→ **WHAT TO PRODUCE**: The response should be the lines of the data, starting at the first and ending at the one that contains "A model of the", copied without change.

→ **SUPPLIED DATA**:

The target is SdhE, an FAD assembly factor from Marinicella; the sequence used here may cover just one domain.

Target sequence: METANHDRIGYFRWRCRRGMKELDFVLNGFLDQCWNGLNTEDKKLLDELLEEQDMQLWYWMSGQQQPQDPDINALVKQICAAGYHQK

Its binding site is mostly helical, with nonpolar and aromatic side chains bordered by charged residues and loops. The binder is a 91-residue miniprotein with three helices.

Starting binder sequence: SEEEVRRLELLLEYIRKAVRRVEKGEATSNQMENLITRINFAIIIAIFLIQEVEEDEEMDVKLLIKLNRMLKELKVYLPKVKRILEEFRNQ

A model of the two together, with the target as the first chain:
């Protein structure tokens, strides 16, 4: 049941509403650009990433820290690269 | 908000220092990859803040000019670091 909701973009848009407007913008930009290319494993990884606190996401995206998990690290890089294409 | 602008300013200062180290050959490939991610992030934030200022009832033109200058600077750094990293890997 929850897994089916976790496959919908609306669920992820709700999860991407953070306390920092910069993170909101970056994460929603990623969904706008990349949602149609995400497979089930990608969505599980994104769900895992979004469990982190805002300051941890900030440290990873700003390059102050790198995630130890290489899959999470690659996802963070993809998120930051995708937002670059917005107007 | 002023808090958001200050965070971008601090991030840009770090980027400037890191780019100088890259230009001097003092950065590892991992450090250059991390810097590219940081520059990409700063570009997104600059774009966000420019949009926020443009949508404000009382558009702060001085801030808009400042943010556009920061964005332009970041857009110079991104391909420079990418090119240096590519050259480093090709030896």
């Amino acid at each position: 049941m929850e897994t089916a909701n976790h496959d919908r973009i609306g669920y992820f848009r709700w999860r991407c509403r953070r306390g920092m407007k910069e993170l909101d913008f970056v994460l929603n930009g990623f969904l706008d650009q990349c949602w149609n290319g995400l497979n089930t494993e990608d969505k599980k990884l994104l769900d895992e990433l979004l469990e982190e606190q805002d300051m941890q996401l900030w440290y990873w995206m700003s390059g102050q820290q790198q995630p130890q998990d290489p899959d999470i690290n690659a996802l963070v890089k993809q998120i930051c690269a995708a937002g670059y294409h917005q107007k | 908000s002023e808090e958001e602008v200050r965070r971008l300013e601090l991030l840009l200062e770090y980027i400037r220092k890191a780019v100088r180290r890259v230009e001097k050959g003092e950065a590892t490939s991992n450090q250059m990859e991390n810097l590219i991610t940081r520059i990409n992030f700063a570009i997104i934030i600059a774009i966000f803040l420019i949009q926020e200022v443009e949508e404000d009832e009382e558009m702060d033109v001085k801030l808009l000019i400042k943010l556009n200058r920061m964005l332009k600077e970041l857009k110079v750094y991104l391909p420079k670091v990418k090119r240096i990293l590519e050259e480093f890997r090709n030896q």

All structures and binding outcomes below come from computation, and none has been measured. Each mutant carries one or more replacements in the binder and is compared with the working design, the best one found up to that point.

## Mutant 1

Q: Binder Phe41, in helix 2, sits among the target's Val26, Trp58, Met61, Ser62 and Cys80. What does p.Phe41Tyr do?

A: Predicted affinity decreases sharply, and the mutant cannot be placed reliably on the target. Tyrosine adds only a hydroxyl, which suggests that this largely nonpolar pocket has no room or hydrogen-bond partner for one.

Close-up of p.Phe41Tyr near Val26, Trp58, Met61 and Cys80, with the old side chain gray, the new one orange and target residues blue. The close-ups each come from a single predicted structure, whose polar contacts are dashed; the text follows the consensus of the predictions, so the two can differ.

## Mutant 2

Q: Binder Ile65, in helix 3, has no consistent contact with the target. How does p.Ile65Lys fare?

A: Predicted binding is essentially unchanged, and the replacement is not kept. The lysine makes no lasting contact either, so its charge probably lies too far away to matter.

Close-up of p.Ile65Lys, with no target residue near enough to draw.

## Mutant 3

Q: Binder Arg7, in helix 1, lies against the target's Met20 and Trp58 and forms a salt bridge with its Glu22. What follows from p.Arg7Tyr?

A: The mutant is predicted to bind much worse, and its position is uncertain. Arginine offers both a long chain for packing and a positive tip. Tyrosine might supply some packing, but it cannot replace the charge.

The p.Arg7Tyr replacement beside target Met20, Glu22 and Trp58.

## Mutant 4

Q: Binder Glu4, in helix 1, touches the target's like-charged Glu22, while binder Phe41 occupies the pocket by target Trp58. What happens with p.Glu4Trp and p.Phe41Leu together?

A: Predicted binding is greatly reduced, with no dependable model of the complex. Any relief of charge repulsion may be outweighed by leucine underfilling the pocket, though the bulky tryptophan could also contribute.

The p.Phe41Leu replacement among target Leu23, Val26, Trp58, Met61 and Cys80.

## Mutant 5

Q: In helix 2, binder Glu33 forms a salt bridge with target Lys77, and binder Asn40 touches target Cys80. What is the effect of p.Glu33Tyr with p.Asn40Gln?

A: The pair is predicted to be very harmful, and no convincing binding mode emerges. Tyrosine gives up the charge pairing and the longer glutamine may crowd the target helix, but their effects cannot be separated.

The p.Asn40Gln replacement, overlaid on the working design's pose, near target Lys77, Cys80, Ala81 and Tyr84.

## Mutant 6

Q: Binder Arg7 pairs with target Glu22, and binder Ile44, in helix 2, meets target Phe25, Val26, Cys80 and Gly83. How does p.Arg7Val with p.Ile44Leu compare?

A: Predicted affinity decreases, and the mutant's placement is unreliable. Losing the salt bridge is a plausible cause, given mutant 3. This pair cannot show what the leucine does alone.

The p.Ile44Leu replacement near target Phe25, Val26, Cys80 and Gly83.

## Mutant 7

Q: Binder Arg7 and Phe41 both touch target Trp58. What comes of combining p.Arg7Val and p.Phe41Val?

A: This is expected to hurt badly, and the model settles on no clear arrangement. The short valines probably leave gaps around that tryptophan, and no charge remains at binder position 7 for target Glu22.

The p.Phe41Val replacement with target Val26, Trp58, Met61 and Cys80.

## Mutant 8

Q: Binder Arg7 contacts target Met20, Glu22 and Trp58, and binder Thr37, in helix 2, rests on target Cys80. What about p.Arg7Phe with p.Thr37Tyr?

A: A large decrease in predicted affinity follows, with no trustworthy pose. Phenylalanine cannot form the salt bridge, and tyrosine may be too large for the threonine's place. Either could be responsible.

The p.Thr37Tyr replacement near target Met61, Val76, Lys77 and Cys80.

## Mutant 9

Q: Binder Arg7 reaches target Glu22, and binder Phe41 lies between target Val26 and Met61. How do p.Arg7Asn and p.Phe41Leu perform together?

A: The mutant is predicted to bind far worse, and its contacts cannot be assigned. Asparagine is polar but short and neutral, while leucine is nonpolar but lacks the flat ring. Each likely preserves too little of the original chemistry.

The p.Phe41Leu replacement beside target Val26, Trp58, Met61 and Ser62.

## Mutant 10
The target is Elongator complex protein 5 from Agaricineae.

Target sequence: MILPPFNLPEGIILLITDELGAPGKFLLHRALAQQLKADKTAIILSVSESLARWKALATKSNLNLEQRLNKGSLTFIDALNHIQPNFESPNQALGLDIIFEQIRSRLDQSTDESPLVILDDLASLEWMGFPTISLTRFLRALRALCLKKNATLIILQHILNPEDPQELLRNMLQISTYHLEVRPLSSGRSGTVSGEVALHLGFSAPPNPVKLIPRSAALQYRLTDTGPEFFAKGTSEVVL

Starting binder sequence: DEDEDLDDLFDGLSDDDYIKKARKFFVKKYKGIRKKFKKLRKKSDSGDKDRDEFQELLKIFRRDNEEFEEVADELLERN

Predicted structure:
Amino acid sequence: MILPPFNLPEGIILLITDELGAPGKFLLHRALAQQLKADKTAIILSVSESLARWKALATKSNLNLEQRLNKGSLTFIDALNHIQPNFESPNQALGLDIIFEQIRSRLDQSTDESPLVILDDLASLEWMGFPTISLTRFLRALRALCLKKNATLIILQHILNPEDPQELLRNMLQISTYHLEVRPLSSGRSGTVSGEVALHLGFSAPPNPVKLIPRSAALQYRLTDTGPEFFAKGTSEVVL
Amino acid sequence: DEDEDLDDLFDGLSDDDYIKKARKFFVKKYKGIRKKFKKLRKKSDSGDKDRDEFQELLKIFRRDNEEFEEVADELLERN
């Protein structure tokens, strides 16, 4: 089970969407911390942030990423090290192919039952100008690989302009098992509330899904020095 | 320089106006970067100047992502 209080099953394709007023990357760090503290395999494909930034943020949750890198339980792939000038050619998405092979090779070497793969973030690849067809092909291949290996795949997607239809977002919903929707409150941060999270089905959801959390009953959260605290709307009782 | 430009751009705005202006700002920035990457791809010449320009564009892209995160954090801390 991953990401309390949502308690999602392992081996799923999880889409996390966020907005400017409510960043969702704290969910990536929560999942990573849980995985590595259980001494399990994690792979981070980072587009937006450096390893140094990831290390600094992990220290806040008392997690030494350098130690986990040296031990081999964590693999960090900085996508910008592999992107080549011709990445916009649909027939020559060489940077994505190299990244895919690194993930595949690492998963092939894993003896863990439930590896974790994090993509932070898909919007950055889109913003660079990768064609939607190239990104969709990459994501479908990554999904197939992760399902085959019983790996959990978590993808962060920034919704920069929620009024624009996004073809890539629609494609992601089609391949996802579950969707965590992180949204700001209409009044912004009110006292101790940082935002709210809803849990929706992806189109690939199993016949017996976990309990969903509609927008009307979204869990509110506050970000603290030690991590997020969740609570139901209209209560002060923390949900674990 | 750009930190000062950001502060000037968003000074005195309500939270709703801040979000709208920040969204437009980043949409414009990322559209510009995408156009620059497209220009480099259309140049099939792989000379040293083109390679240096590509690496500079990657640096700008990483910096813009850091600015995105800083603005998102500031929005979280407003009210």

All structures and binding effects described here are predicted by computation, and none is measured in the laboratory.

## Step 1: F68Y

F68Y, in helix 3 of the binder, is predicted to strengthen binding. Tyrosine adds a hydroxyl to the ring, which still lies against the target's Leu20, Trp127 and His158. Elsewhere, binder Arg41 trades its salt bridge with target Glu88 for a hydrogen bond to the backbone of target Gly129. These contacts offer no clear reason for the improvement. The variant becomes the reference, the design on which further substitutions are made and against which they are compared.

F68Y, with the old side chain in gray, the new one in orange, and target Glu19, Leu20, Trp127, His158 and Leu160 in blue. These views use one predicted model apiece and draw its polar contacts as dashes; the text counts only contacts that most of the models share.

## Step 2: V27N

→ **RESULT FOR THIS TASK**:
The target is SdhE, an FAD assembly factor from Marinicella; the sequence used here may cover just one domain.

Target sequence: METANHDRIGYFRWRCRRGMKELDFVLNGFLDQCWNGLNTEDKKLLDELLEEQDMQLWYWMSGQQQPQDPDINALVKQICAAGYHQK

Its binding site is mostly helical, with nonpolar and aromatic side chains bordered by charged residues and loops. The binder is a 91-residue miniprotein with three helices.

Starting binder sequence: SEEEVRRLELLLEYIRKAVRRVEKGEATSNQMENLITRINFAIIIAIFLIQEVEEDEEMDVKLLIKLNRMLKELKVYLPKVKRILEEFRNQ

A model of the two together, with the target as the first chain:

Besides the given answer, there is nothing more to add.